Linda McDonald’s campaign reverberated. When Davina McCall was in Malawi to make a film for Comic Relief,  Linda  was on hand to advise her. The film was the second highest earner that night and Davina McCall later said of Linda “she was everything I had hoped for-such energy and passion and she is single-handedly responsible for changing thousands of women’s lives in Malawi”. Earlier this year, a £1.8M high-risk maternity wing, funded by the Scottish people through STV, the Hunter Foundation and MUMS, opened its doors in Lilongwe. Dr Tarek Meguid commented “Looking at the new units I almost feel a miracle has happened, especially since it all started with little people. But on reflection the new buildings are a testimony to the fact that there are no little people and the least little are the women who give birth here and their children whose first impression of the world will be of these beautiful hospitals.”

That the hospitals opened on time is a tribute not only to Linda but also to Iain who found himself in charge of the electrical installation contract, for which work he was eventually paid one set of golf clubs. He was in Lilongwe with Linda who had taken six months unpaid leave from her job to work in Malawi, principally in the villages. On one occasion, in the rainy season, she set out to help triplets whose mother had died in child-birth. The river was impassable and shoulder high but she did not allow that to stop her. Flagging down a lorry on the other bank to give her a lift, she waded across, carrying her medical kit above her head, and reached the children.

Strathclyde University is particularly well placed to appreciate and recognise Linda McDonald’s achievements. For the past 10 years, our Malawi Millennium Project has focussed the energies of students, staff and graduates on assisting that country, where our most famous alumnus, David Livingstone, is regarded with something close to veneration. Much of our work has been targeted on maternal health, working through the Kamuzu College of Nursing in Lilongwe.
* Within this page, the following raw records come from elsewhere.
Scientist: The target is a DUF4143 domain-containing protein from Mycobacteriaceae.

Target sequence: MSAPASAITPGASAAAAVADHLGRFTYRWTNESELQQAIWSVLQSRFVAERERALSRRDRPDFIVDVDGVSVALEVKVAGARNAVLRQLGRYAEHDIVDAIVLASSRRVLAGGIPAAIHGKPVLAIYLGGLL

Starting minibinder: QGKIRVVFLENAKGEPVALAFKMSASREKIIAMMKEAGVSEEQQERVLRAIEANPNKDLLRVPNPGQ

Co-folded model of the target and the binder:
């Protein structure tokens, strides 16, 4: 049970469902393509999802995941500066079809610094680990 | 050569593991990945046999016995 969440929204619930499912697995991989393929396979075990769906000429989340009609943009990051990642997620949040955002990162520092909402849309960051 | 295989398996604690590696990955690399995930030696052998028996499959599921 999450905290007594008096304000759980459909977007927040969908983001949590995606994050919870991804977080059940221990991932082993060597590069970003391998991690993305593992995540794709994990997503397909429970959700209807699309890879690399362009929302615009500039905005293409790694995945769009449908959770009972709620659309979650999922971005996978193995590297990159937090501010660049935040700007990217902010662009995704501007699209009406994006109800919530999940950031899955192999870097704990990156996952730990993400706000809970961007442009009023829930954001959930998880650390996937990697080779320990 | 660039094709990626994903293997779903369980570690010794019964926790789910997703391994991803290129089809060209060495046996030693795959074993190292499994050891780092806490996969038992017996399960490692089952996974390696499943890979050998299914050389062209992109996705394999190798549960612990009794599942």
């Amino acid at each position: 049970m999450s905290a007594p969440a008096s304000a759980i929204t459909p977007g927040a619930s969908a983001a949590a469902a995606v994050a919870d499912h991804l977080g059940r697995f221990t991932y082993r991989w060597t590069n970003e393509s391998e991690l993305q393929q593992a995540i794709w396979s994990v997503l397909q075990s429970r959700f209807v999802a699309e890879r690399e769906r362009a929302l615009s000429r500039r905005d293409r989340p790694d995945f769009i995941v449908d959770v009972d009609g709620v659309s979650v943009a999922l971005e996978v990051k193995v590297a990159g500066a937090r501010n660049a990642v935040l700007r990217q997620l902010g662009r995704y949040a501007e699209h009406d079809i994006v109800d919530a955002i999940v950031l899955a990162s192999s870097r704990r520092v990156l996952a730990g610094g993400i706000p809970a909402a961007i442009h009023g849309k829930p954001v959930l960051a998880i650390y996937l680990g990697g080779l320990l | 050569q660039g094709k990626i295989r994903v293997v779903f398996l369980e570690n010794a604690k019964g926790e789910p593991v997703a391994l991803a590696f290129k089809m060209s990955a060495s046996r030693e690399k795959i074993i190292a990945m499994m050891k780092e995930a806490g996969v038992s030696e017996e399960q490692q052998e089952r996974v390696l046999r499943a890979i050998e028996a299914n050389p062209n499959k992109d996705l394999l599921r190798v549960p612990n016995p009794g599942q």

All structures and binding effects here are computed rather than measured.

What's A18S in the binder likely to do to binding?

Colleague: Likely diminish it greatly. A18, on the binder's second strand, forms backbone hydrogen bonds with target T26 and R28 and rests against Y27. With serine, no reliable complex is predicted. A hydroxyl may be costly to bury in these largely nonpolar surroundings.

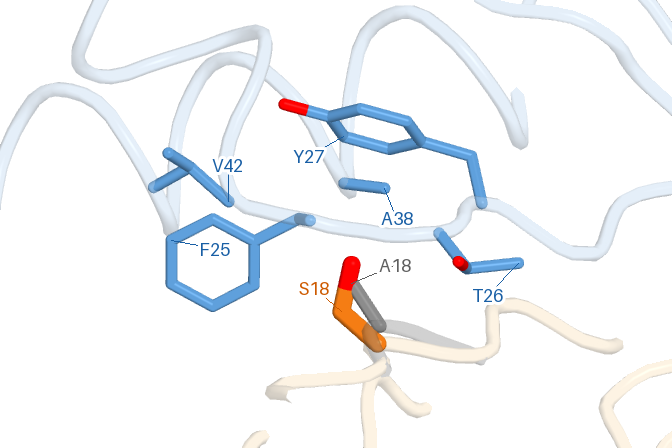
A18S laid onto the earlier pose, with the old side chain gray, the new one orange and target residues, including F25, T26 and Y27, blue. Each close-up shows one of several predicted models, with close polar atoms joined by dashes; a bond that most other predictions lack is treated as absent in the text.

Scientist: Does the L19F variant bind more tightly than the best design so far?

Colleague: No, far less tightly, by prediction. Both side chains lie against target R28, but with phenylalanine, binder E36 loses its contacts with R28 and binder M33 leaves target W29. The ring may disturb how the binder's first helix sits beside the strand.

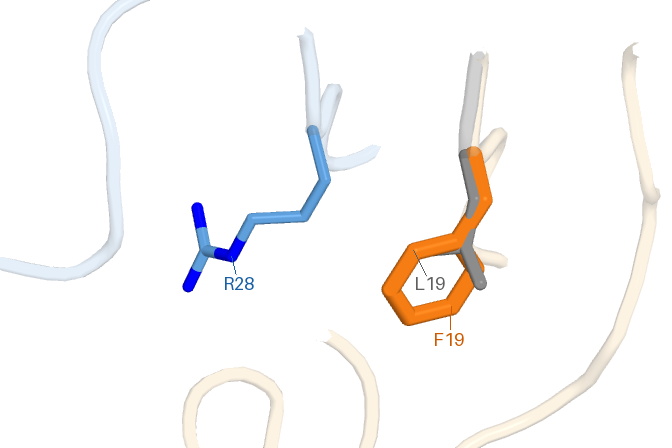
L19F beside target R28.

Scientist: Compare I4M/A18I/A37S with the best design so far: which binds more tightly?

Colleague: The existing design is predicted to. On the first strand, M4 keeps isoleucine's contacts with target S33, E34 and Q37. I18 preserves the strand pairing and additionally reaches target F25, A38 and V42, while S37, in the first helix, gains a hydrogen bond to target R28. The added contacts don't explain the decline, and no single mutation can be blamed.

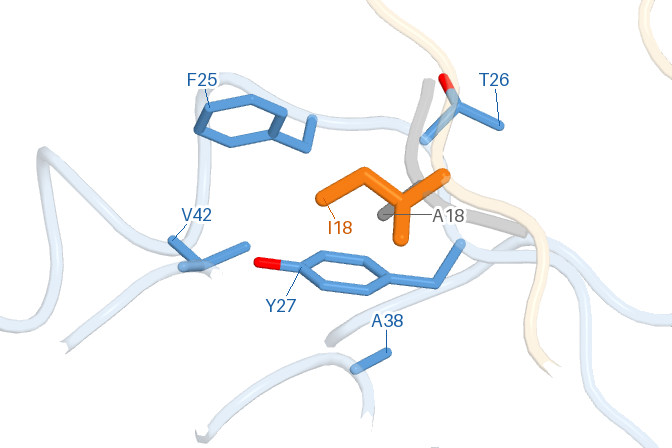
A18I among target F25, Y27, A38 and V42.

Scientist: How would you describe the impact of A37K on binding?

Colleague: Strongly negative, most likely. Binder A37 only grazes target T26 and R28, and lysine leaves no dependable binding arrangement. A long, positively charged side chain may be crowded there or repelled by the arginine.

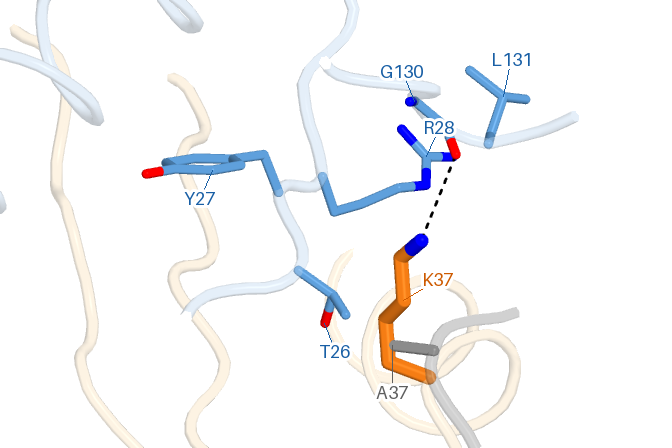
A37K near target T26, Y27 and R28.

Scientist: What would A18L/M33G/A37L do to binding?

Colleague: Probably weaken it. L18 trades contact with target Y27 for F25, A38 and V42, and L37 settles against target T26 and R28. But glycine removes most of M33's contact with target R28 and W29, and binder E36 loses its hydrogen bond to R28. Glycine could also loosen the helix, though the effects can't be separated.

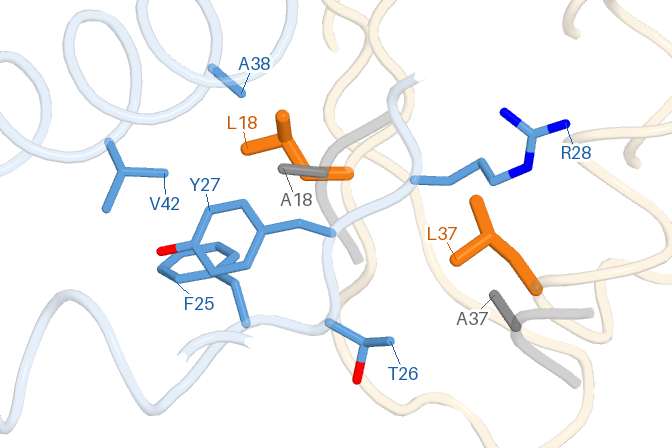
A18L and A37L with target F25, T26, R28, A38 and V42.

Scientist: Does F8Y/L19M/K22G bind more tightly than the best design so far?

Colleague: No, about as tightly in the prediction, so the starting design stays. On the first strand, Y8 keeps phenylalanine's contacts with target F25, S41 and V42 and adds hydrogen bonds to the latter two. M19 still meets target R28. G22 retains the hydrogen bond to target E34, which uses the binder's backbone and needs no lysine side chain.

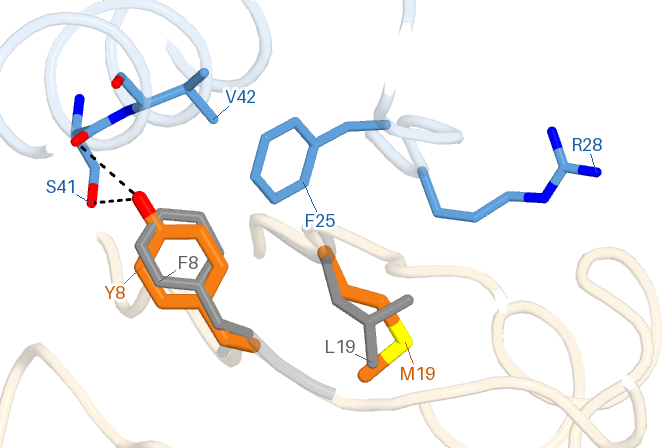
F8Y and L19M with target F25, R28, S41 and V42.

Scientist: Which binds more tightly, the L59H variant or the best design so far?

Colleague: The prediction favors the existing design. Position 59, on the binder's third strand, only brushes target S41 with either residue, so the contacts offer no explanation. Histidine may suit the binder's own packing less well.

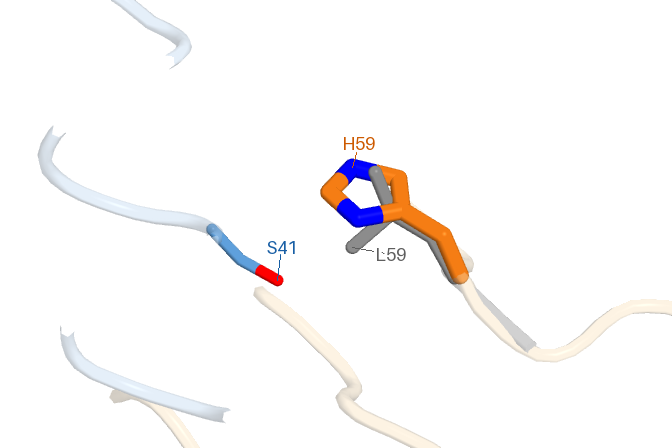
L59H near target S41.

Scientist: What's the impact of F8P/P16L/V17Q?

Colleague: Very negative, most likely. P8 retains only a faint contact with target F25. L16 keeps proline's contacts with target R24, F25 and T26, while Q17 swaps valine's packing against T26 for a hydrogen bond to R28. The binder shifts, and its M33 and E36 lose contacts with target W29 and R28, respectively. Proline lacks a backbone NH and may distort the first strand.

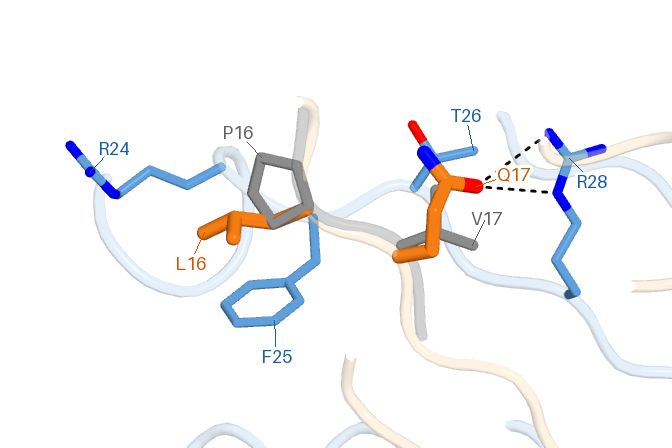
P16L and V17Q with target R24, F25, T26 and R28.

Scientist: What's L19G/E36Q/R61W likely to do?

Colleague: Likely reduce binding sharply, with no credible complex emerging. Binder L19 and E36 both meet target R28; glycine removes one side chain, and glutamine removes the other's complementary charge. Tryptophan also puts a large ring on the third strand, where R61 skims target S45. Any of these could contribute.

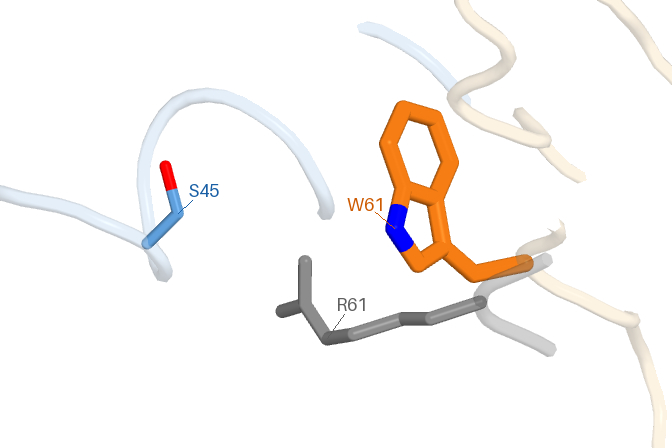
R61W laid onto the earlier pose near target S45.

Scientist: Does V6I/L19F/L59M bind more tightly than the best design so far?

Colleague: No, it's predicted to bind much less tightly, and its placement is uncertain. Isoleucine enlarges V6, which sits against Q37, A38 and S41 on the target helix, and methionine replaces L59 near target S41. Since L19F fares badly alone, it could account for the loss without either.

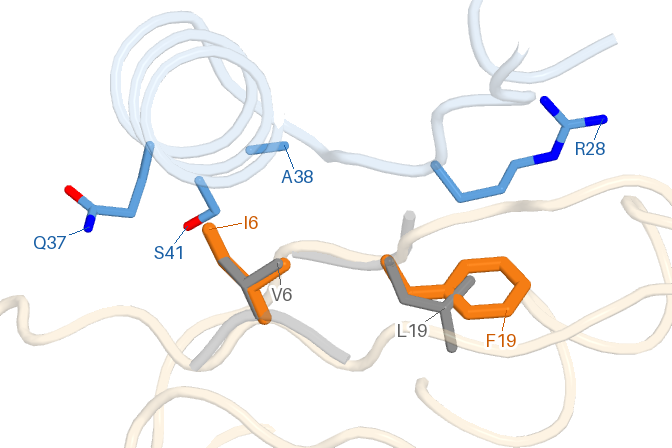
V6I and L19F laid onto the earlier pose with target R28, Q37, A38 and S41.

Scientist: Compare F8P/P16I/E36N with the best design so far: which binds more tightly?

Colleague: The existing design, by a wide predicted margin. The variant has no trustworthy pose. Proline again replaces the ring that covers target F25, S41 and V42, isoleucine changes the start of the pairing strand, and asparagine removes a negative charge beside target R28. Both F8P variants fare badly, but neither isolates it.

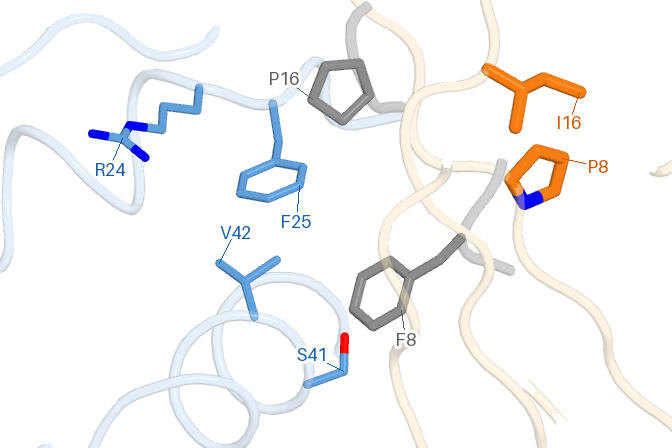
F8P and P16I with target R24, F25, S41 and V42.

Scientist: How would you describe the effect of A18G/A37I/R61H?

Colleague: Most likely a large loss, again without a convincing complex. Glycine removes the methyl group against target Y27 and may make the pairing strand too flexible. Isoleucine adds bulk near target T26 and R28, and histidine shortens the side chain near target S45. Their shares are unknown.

We have provided scholarships for some 300 student nurses and have built and equipped the David Livingstone teaching clinic, which has provided ante and post natal care to thousands of mothers, and the City of Glasgow Maternity Unit, where up to 50 babies a month are born. The first child born there is now 5 years old and flourishing. He rejoices in the name of David Livingstone Jere.

The University also occupies the site of the former Rottenrow Hospital, now a garden with, at its centre, a giant nappy pin created for us by the sculptor George Wylie, which is entitled “Maternity”. We like to take our visitors there, most recently Dr Address Malata, Principal of the Kamuzu College of Nursing. She had this to say about Linda McDonald, whom she knows well; “She is an incredible midwife who has done a lot for Malawian mothers and children. She did not wait, she acted, with extraordinary courage”

Linda McDonald has shown all of us that with sufficient determination and inspiration we can achieve more than we ever thought ourselves capable of. She has changed the lives of some of the poorest and most vulnerable people on earth and in so doing has brought credit and honour to our land.

My Lord and Chancellor, with the authority of Senate, I ask you to confer upon Linda McDonald the degree of Doctor of the University, honoris causa.